We introduced an experimental setup for continuous monitoring of bacterial fermentation processes by simultaneous OD measurements, long-path FTIR gas monitoring, and liquid Raman and spectroscopic pH determination. Analysis of FTIR spectra provides partial pressures of CO2, ethanol, and acetaldehyde which can be converted to concentration in the bacterial suspension via Henry’s law. Liquid Raman spectroscopy provides concentrations of liquid and dissolved species, including formate and acetate anions and the anions of the phosphate buffer. Via a modified Henderson-Hasselbalch equation, this allows the spectroscopic, in situ determination of the pH of the suspension in the 6–8 pH range with an accuracy better than 0.1 and the calculation of the total net yield of acids. Our techniques are non-invasive, provide concentrations in real time, and do not require sampling, in contrast to standard analytical methods such as GC or mass spectrometry (MS). This allows measurements in closed systems or the measurement of the outgoing stream of a bioreactor for process control, for example. Our liquid Raman setup is truly contactless, just shining and collecting light through the glass capillary where the suspension is flowing.
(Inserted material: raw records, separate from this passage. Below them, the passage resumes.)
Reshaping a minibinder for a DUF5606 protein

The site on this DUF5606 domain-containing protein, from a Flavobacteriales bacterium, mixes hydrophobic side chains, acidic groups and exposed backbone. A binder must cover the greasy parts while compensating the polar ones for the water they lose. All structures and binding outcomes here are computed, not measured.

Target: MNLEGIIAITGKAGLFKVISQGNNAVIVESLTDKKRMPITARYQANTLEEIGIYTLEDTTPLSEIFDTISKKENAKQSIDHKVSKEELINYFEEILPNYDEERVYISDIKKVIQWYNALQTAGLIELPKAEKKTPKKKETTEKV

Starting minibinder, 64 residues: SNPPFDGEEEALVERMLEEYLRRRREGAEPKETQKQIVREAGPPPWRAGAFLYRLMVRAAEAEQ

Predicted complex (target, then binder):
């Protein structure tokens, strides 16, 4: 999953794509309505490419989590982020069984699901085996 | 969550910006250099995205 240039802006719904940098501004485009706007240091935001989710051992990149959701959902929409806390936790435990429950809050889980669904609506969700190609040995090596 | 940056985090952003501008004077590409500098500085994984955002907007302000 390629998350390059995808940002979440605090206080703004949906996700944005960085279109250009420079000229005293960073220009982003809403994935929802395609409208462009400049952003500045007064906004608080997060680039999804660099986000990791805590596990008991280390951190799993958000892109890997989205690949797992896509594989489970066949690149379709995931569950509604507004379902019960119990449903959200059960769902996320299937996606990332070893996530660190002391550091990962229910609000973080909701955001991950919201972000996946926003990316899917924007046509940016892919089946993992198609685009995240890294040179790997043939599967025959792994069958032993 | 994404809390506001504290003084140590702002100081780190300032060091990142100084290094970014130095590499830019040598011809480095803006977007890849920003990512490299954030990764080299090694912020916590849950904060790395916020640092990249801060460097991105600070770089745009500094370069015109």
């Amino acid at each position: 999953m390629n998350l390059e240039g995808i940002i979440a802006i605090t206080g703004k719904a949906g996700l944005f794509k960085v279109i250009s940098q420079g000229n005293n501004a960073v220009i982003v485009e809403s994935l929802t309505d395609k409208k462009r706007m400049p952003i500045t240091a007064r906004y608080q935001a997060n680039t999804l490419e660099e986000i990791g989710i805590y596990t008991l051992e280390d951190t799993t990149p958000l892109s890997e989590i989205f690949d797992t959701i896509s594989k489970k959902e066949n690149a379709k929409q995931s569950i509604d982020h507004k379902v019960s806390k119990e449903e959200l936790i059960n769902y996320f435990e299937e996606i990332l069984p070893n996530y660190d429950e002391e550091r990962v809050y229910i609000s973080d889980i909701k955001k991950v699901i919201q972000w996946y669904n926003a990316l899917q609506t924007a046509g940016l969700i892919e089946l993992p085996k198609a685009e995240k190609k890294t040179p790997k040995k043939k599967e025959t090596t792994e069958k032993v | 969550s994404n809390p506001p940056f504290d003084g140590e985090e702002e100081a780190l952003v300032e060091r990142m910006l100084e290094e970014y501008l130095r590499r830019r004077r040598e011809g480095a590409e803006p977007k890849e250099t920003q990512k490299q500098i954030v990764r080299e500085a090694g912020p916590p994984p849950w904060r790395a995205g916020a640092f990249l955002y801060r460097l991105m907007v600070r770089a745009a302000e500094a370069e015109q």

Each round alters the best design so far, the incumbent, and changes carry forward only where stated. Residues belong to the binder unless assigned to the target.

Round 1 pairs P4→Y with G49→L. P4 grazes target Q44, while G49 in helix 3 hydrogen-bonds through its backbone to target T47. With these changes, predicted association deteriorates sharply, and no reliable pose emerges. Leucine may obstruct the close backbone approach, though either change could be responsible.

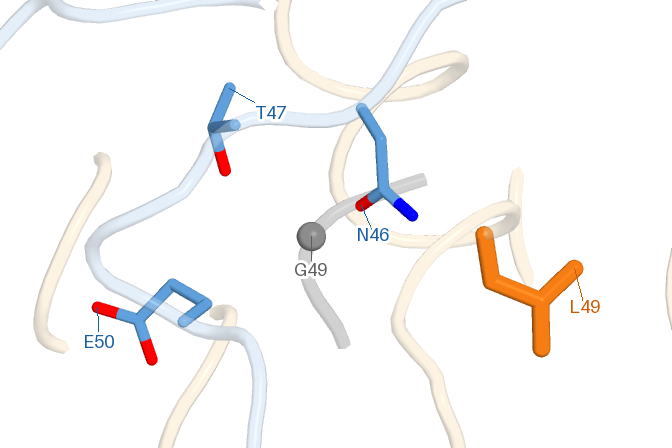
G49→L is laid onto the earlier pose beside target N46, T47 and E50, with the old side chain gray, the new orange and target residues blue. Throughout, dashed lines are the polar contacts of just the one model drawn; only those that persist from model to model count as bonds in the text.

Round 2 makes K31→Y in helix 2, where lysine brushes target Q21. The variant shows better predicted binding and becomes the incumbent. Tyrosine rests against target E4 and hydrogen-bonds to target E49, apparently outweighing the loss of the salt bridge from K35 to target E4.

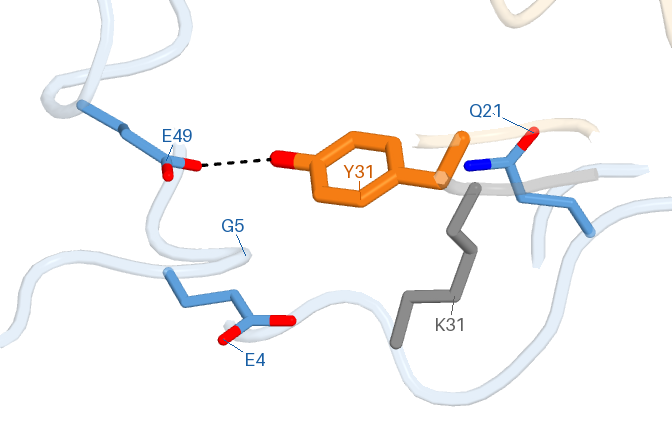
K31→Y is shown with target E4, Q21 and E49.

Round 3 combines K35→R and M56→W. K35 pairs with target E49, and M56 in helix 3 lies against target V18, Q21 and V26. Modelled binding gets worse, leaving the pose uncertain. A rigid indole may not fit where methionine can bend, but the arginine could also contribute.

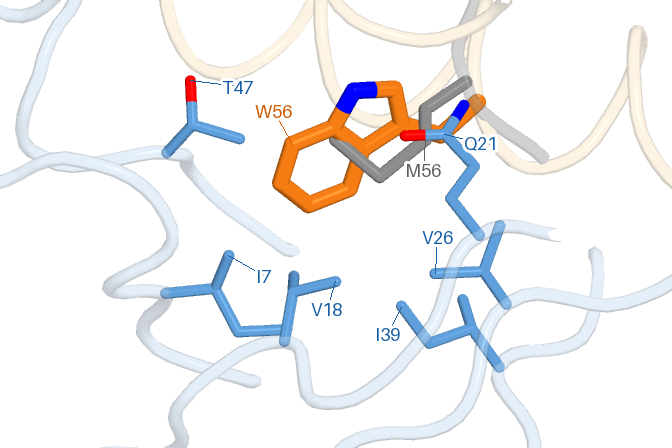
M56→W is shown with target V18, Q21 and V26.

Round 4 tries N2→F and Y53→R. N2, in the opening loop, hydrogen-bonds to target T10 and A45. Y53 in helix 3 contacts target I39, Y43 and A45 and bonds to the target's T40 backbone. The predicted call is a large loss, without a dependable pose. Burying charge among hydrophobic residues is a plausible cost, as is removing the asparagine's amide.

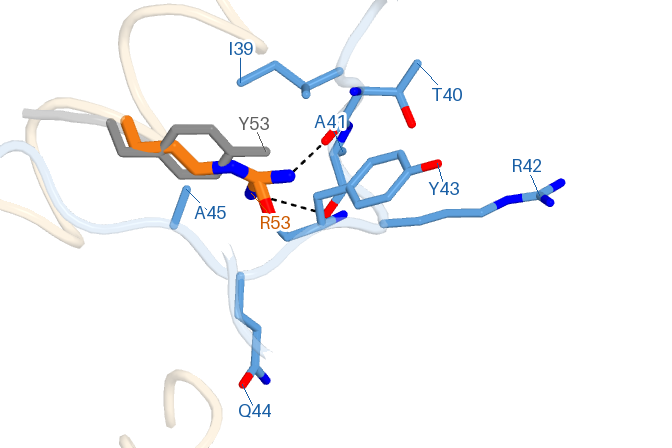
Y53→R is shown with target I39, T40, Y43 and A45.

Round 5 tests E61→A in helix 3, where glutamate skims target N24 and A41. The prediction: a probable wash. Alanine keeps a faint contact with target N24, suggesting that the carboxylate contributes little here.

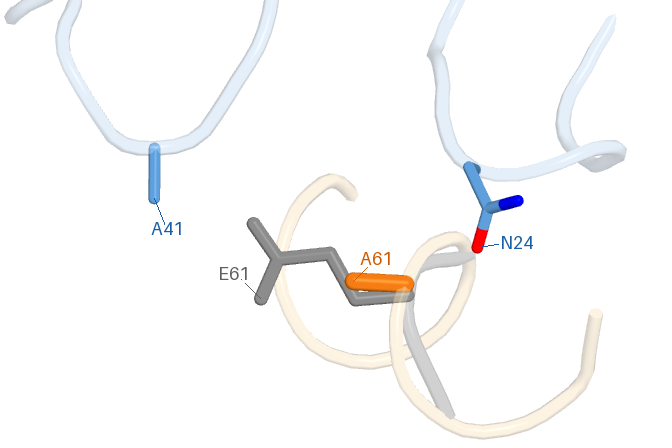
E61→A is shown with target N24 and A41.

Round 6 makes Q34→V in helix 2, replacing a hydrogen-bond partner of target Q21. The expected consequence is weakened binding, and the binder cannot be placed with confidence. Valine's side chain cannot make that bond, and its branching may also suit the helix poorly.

This is in contrast to commercial Raman probes which have to be immersed in the solution, which have issues with maintaining optical performance and sterile conditions. A final advantage of our spectroscopic approach is that it can be easily adapted to monitor additional components, its high selectivity due to unique spectroscopic signatures, the distinction of isotopomers which is essential for isotope labelling, and the ability to measure pH contactless. Spectroscopy is also a very cost efficient alternative to more expensive instruments such as GC and MS. We applied these techniques to study the mixed acid fermentation of E. coli. Different phases of bacterial growth have been observed and characterised, and we discussed the production of CO2, ethanol, and acetaldehyde as its precursor, and acids such as formate and acetate and the changes in pH in the context of the mixed acid fermentation pathway. Formate decomposition into CO2 and H2 is found to be governed by a zeroth-order kinetic rate law, showing that addition of exogenous formate to a bioreactor with E. coli is not expected to increase the rate of decomposition of formate or biohydrogen production.
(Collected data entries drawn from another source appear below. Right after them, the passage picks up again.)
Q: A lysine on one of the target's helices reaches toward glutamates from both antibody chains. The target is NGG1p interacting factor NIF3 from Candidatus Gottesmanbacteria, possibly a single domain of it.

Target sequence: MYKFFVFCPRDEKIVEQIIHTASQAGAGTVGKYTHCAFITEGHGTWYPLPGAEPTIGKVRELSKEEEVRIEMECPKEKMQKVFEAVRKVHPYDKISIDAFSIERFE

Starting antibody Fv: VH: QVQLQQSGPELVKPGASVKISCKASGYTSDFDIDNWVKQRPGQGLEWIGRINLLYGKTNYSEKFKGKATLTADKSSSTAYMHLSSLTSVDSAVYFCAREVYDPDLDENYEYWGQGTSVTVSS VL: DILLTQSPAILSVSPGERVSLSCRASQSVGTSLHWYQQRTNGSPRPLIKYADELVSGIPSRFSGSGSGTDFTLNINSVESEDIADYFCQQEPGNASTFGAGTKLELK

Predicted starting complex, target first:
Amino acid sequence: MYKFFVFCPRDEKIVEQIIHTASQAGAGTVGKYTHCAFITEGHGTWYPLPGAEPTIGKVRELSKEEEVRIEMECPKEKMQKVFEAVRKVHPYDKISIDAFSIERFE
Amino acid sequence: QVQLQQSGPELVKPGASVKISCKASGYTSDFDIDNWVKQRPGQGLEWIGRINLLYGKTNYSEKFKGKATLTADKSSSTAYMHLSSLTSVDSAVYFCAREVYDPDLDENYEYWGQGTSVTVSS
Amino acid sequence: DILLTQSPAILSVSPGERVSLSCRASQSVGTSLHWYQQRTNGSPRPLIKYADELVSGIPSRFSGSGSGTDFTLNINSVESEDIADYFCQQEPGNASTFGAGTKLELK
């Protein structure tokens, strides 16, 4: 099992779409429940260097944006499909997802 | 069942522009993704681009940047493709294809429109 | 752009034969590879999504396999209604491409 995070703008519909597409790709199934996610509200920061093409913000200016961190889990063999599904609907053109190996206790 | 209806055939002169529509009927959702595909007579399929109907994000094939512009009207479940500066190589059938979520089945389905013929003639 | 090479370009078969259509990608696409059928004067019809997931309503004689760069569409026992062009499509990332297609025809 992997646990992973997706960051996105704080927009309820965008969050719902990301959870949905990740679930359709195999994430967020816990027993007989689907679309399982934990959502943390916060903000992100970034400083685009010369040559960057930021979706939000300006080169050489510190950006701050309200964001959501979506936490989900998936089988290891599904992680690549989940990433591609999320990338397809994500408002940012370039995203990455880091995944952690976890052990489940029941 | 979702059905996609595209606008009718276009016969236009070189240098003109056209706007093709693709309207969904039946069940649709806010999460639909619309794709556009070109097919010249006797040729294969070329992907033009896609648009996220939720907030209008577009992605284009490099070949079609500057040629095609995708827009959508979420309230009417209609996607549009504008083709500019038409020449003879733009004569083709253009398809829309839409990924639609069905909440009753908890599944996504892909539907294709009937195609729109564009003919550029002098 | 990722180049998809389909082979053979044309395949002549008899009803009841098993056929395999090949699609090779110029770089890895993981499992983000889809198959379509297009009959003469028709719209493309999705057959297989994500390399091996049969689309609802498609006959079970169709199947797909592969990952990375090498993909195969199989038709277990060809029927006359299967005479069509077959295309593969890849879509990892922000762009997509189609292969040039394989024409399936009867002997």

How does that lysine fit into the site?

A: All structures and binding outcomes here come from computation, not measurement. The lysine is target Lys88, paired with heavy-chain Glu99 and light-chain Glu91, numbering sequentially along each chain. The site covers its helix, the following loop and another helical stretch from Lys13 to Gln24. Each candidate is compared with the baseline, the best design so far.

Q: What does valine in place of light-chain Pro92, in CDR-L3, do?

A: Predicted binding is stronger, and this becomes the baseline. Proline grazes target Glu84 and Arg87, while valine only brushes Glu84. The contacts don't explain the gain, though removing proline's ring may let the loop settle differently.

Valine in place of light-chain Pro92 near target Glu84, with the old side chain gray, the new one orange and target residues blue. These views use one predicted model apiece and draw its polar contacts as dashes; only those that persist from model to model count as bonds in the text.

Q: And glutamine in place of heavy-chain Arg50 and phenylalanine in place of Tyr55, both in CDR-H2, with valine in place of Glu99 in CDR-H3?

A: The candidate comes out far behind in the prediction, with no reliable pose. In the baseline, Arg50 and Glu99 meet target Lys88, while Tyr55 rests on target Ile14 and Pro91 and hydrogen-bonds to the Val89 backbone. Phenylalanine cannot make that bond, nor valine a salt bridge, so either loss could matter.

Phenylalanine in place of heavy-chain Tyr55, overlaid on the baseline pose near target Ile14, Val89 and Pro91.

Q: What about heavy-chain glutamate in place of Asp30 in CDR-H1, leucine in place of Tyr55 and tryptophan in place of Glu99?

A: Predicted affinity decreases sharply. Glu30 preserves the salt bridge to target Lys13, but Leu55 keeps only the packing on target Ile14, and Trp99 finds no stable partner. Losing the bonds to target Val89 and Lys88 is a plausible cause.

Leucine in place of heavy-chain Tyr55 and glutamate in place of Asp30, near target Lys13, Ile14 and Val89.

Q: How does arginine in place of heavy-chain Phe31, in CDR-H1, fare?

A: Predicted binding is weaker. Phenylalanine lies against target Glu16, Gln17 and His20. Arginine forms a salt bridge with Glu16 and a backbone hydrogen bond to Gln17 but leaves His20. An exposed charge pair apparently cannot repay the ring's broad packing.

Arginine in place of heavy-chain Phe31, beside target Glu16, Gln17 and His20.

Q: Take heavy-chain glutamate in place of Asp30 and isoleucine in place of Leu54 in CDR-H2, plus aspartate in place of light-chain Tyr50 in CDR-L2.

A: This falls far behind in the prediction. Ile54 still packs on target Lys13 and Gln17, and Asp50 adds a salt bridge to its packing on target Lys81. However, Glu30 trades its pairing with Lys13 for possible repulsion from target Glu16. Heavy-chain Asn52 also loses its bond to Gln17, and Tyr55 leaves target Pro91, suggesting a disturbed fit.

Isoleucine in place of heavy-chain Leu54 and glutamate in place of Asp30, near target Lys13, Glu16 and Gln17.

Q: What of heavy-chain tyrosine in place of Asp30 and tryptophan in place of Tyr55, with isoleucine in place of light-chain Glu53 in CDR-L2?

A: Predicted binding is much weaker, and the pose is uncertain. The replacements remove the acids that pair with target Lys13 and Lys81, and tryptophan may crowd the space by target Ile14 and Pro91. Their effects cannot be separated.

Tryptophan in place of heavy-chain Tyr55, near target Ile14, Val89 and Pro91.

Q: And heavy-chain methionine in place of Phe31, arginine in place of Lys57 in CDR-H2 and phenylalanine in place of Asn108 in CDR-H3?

In future work, we plan to extend our spectroscopic approach to monitoring of bioprocesses, looking for spectral features of other species such as lactate or glucose. We would also like to take advantage of the spectral distinction of isotopomers to perform isotope labelling studies to elucidate reaction mechanisms. In future work, we want to include our recently introduced technique of cavity-enhanced Raman spectroscopy [11, 20, 33, 34] to monitor gas-phase species by Raman spectroscopy, including H2. In conclusion, spectroscopic monitoring of bioprocesses has great potential to supplement or replace traditional sampling techniques.